Gottfried Keller (1819-1890) befand sich selbst über weite Strecken seines Lebens in Geldnot. Sein ursprünglicher Traum, Kunstmaler zu werden, endete 1842 – als Fahnenstangenmaler – in München bitter. Nach seiner Rückkehr in die Schweiz widmete er sich dem Schreiben und nahm dafür noch einmal fast 20 Jahre Mittellosigkeit in Kauf.
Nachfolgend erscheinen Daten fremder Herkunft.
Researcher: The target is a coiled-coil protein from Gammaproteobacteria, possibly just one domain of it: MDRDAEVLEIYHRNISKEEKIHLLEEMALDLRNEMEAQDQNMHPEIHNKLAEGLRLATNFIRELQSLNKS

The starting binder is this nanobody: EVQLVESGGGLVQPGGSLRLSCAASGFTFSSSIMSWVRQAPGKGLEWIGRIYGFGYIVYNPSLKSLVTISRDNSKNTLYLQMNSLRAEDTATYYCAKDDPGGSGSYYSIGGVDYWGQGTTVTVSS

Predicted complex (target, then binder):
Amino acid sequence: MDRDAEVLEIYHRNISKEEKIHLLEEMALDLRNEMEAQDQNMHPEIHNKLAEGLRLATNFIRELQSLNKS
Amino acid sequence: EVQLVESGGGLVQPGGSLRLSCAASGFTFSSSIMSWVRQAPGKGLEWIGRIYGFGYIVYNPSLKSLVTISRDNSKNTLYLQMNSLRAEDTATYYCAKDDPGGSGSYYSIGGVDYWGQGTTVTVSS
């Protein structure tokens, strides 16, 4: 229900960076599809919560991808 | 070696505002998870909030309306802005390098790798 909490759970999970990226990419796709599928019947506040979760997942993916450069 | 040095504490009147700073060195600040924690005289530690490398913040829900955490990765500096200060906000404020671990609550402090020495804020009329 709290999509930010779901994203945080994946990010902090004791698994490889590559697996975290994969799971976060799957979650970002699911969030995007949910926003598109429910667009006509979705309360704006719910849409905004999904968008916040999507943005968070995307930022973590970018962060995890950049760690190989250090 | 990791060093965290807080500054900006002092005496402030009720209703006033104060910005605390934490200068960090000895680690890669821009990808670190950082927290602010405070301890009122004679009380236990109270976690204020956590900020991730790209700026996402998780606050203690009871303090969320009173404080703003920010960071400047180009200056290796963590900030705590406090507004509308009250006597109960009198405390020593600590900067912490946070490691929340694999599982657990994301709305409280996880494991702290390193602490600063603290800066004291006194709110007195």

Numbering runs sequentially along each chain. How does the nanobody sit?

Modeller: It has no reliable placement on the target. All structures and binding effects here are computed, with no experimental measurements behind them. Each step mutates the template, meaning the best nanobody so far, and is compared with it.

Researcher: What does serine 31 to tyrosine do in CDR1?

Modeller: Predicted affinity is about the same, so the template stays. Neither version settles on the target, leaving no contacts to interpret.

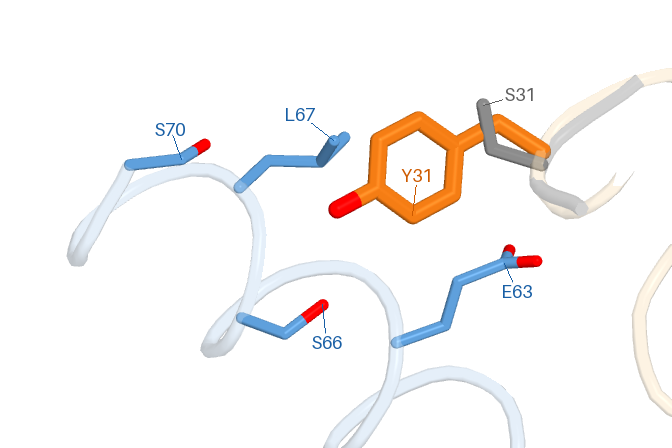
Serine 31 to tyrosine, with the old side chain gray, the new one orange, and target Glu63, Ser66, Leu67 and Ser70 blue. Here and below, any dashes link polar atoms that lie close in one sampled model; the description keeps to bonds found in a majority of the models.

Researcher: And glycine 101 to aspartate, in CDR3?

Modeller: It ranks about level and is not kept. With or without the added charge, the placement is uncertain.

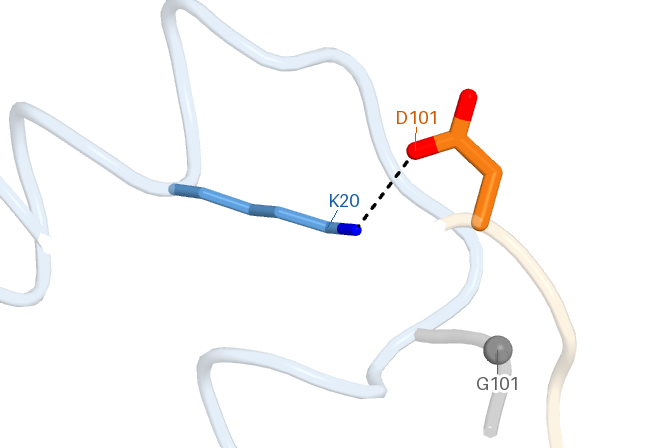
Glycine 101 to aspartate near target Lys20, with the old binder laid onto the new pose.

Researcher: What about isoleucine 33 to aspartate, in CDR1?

Im Wirtschaften ungeschickt, langsam und steif wie er war, stand sich Gottfried Keller des Öfteren selbst im Wege – und es gäbe heute wohl weder den «Grünen Heinrich» noch den «Martin Salander», wäre da nicht (ausgerechnet!) der Politiker und Eisenbahnunternehmer Alfred Escher gewesen, der Keller ein ums andere Mal finanziell wieder auf die Beine half. (AB)

Zum Ort

Wo liegt Seldwyla? Das haben sich viele Leser und Leserinnen bei Erscheinen von Gottfried Kellers Novellenzyklus gefragt. Der Dichter antwortete darauf mit viel Humor: Es rage «in jeder Stadt und in jedem Tale der Schweiz ein Türmchen von Seldwyla, und diese Ortschaft sei mithin als eine Zusammenstellung solcher Türmchen, als eine ideale Stadt zu betrachten, welche nur auf den Bergnebel gemalt sei und mit ihm weiterziehe.» Eine sehr wahrscheinliche Inspirationsquelle für die Seldwyler Stoffe ist Kaiserstuhl (Bild) – dort siedelte Keller seine Novelle «Hadlaub» an und fand Anregungen für den Seldwyla-Zyklus. Das Städtchen am Hochrhein blickt auf eine siebenhundertjährige Geschichte zurück und strahlt noch immer etwas mittelalterliche Verträumtheit aus. Seit 2001 kann man den Gottfried-Keller-Dichterweg begehen.